Throughout teacher pre-service, professional development, and Professional Learning Community (PLC) meetings, I often find that we learn and discuss best practices; instructional strategies, literacy skills, classroom management, etc. Refining such practices is extremely important. Pedagogical skills and content awareness are ingredients to creating an effective classroom. The opportunities to have conversations about best practices in relation to the population of learners you currently have make it that much more relevant and efficient. However, at what point do we begin to talk about the effectiveness of the transfer of this content and strategies?

When To Bring Framework To The Table

The Common Core State Standards (CCSS, 2010) are the skills in which us teachers must transfer to our learners. How we transfer content knowledge and skills are indicative of the content and strategies we apply to them. These elements are taught time and time again throughout teacher preservice and professional development. And hopefully, content is ever evolving as we utilize relevant, differentiated approaches to transfer knowledge and skills. 

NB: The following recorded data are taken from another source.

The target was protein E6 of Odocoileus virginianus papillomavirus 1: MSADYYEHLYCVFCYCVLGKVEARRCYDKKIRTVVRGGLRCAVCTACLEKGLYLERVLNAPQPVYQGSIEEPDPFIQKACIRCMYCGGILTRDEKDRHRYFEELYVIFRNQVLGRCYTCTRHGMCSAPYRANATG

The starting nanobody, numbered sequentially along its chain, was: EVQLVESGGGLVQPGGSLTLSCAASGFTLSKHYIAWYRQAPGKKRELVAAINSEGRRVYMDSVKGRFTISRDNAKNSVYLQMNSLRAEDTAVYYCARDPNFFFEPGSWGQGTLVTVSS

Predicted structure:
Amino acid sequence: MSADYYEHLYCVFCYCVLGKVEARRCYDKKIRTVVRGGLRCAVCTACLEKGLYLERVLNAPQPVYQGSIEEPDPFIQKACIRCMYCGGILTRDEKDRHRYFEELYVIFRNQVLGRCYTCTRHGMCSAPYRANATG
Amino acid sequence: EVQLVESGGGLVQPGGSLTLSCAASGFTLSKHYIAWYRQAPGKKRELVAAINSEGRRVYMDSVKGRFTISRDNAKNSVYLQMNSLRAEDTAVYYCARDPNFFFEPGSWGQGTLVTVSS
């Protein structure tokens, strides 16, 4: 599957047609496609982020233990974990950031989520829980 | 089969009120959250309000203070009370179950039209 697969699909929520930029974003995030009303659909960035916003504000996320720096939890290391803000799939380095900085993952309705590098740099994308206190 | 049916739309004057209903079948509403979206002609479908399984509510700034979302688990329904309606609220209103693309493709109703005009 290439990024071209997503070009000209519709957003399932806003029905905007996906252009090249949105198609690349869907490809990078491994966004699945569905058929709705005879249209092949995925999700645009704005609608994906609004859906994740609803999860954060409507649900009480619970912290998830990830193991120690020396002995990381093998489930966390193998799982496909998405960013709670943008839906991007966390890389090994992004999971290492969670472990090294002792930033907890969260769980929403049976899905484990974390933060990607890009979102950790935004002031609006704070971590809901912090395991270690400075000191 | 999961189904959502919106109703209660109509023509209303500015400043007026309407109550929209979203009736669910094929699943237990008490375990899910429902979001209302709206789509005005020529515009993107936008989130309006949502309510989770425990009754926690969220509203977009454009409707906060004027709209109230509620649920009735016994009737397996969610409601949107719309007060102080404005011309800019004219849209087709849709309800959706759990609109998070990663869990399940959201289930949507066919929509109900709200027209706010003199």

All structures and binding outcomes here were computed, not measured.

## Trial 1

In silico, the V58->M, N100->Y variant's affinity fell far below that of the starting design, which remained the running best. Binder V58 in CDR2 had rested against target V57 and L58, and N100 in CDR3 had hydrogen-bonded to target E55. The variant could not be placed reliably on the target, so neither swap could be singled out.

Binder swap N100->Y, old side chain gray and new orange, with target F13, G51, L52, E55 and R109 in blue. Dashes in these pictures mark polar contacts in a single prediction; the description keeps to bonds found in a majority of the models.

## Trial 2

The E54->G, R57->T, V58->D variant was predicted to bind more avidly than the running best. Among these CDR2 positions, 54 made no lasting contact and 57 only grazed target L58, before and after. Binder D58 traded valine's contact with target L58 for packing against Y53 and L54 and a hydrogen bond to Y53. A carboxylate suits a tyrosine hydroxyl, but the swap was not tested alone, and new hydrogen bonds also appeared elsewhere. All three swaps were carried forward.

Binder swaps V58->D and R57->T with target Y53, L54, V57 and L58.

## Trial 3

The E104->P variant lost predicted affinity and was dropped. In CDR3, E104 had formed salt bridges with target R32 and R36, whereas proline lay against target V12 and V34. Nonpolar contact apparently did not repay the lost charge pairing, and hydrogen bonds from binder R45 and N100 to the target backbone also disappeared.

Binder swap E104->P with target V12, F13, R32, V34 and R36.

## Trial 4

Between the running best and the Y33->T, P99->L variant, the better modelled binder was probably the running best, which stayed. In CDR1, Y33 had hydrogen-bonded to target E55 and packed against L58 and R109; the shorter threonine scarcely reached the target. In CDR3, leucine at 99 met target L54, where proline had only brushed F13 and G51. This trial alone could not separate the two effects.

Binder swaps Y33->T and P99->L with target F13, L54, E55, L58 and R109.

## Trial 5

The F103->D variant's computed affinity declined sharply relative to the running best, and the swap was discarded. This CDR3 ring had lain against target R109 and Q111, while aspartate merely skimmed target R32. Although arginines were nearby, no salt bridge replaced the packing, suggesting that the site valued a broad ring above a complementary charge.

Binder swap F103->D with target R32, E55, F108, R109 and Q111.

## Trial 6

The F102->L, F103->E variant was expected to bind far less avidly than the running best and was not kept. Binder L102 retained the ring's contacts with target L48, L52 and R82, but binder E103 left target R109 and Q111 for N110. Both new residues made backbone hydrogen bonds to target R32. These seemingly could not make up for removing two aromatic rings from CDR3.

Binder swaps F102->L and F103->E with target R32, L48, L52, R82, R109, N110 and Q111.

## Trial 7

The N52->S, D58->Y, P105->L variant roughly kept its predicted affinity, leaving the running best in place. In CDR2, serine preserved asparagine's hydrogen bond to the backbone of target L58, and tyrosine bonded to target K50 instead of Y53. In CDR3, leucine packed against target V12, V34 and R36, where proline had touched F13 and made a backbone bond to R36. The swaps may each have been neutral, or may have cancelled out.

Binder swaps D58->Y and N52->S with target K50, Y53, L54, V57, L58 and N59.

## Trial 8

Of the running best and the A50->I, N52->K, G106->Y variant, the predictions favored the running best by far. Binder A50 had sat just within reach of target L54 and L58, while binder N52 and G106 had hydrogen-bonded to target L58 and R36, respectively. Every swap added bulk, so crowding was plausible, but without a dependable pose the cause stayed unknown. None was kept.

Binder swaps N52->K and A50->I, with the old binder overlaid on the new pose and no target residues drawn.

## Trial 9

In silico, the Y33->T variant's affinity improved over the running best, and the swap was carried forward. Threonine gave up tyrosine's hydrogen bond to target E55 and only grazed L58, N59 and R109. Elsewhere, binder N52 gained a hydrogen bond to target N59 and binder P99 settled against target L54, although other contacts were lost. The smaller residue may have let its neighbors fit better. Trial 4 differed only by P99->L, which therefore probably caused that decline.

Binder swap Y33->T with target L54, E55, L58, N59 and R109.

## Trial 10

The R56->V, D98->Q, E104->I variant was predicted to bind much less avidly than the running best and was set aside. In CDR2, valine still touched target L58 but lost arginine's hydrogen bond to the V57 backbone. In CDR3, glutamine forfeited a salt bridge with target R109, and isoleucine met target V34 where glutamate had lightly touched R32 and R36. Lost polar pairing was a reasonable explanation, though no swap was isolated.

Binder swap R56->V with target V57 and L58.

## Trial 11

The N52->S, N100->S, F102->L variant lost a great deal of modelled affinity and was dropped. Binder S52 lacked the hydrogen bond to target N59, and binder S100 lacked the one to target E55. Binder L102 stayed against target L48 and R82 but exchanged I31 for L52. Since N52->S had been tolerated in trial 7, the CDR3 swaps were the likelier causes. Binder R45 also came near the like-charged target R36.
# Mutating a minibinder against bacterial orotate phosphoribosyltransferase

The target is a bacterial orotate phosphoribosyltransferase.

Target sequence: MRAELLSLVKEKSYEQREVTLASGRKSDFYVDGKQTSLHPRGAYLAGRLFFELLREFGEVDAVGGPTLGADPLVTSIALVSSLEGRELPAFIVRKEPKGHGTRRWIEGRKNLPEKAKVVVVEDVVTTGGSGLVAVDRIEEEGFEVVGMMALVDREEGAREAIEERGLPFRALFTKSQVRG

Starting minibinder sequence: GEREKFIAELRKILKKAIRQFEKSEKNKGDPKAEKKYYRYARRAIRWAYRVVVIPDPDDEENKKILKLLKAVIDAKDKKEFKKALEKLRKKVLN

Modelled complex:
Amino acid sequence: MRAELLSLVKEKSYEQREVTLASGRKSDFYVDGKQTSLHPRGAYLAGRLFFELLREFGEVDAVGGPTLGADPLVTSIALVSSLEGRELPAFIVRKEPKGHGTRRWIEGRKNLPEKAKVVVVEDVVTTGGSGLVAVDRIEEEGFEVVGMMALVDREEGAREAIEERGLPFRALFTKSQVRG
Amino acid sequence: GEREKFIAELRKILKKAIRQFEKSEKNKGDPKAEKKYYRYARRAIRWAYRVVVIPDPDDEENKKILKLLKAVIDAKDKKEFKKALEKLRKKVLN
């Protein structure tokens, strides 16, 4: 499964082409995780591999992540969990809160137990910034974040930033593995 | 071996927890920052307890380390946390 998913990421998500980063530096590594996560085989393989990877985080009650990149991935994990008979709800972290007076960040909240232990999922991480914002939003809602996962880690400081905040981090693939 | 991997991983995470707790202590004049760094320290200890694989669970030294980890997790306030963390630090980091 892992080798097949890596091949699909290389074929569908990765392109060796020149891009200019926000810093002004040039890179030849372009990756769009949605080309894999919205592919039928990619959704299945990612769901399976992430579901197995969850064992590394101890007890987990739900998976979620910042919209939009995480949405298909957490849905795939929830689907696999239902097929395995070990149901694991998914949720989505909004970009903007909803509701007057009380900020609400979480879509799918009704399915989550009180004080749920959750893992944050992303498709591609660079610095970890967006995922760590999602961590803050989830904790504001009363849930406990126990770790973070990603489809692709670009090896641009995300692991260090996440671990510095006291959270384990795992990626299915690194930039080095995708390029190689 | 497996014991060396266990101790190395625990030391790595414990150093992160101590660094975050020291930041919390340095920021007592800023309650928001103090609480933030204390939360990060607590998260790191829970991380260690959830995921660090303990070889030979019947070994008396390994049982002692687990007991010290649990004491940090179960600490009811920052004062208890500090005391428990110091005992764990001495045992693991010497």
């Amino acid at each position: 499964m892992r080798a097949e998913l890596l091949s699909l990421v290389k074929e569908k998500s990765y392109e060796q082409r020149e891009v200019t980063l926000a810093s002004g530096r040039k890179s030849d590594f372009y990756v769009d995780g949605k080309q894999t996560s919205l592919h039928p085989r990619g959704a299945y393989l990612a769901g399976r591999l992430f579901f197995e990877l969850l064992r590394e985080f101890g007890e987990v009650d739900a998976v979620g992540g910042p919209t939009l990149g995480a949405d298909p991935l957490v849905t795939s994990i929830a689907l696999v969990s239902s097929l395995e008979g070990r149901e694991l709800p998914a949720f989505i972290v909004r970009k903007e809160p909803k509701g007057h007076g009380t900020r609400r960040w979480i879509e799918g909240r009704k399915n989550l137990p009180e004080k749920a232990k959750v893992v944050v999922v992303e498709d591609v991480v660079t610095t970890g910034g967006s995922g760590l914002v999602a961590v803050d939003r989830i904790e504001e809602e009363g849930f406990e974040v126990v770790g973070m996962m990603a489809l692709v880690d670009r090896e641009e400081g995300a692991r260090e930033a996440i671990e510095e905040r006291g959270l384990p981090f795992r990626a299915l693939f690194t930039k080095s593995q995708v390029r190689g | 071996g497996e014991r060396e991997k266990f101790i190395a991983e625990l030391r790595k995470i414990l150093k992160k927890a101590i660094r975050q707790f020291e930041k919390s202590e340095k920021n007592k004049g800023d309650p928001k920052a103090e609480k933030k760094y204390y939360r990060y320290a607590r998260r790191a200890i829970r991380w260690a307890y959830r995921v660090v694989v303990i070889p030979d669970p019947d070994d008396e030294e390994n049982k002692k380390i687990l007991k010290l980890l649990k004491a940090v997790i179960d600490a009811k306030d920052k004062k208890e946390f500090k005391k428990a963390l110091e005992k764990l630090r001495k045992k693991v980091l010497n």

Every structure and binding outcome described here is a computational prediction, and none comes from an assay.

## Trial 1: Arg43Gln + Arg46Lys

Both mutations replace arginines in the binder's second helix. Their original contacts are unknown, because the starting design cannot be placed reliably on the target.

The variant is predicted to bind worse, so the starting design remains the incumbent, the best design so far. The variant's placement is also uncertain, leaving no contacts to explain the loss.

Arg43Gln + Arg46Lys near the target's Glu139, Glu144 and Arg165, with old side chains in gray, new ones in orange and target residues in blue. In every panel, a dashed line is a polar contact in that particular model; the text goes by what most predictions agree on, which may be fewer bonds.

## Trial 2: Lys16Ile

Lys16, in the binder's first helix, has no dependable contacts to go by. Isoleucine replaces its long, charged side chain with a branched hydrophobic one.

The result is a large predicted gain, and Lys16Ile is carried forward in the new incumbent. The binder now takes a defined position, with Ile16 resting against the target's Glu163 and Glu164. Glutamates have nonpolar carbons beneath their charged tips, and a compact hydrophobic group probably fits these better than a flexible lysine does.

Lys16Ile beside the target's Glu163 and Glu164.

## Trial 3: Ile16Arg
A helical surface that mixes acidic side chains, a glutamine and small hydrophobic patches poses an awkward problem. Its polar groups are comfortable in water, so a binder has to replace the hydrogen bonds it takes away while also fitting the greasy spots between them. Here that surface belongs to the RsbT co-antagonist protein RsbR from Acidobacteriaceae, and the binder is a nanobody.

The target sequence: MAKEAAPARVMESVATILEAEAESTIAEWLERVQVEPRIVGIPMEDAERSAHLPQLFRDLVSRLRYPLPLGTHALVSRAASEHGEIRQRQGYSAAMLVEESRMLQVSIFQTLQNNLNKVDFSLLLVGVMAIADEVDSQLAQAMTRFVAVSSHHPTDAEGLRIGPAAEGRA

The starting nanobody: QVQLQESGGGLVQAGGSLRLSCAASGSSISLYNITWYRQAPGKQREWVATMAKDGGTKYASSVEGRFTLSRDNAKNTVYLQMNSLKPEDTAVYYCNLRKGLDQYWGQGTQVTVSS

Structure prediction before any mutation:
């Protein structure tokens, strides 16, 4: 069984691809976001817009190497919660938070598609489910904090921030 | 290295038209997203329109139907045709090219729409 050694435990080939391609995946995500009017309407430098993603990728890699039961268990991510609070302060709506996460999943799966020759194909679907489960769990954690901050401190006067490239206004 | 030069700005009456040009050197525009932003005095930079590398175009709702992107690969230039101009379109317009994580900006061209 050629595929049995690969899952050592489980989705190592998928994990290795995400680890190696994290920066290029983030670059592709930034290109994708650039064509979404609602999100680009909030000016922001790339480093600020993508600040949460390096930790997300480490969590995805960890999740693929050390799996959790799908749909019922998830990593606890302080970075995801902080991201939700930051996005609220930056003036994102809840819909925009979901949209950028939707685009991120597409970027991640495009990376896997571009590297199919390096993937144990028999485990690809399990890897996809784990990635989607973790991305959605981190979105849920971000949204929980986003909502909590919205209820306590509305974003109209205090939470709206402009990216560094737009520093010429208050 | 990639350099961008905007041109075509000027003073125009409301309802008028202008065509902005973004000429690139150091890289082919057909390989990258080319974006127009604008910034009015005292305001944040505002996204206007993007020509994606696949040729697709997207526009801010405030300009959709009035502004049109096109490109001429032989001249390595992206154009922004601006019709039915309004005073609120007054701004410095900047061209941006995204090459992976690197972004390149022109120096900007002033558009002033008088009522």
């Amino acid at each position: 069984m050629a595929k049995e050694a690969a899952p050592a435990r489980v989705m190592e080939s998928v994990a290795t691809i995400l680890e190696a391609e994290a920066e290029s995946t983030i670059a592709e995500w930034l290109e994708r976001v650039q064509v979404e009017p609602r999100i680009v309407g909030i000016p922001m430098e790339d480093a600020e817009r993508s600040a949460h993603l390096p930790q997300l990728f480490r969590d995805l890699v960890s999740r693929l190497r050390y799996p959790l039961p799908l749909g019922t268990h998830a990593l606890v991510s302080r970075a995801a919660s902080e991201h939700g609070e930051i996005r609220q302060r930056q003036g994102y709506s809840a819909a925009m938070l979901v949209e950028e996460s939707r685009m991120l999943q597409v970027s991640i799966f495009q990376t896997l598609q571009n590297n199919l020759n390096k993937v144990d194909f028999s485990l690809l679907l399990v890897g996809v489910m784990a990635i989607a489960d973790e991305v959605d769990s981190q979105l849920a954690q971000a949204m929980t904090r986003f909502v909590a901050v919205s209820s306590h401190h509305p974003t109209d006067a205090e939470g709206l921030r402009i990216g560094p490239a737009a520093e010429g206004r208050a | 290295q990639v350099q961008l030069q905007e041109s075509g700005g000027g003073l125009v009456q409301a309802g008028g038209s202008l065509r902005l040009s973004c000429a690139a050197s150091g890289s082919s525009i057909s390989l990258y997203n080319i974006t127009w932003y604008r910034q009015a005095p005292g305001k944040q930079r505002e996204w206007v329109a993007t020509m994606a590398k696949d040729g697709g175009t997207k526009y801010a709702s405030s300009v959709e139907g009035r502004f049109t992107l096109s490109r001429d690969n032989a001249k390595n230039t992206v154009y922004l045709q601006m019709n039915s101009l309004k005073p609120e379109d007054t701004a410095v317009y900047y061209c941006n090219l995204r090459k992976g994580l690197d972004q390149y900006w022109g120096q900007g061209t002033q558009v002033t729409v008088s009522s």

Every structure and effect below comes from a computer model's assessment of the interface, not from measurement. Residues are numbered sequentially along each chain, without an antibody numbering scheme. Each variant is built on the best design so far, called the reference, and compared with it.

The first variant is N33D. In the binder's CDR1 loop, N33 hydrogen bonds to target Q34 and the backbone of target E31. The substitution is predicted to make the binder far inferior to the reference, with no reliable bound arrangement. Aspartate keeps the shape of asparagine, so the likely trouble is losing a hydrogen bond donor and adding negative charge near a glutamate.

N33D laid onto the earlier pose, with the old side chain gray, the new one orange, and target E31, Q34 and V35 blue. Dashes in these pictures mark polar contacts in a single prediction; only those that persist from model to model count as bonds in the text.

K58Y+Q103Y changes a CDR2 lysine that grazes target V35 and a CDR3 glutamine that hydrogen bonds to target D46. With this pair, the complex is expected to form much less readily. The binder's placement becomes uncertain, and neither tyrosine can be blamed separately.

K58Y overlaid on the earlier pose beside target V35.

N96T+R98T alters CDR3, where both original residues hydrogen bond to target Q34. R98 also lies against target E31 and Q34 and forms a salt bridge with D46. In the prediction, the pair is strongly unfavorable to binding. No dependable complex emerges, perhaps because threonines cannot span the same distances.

With all of that said, when do we talk about how we ensure our transference is effective? I was once told that teaching is a science and an art. You have the technical parts to it, mixed in with a deep understanding of the human condition. In order to feed the most vital component of the skill of learning, curiosity, we as teachers must understand how to inspire and motivate those around us. This comes in the form of what I call "framework." 

For every unit I create, I use my Understanding by Design (Wiggins & McTighe, 2005) template I created. It is a constant work in progress, as I change the elements of my units and what strategic components I need throughout it. It also serves as a guide to keep the unit consistently authentic, meaningful, and rooted in the end goal. 


Brian Cambourne's Conditions of Learning (Cambourne, 1988) forces teachers to consider the type of learning and experiences created for learners throughout the unit in an intentional way. This helps feed the curiosity so meaningful learning can take place. These considerations could also aid in learners moving toward intrinsic motivation, if applied effectively. 

Feeding the Curiosity

From the time I began my teaching career, I understood one concept:


As a teacher, I am here to inspire & motivate people


As I have continued my teaching career and own education, I have learned another concept:


As a teacher, I am here to provoke & challenge


In order to get to the point of inspiring, motivating, provoking, and challenging your audience, you must be asking yourself the right questions while staying grounded in the meaningful purpose of your end goal. The meaningful purpose of your end goal is the beginning of your work in every experience you create for your learners. Notice I use the word "experience" and not lesson. This is how we begin to change lives. This is how we feed the curiosity. 

I have no special talent. I am only passionately curious.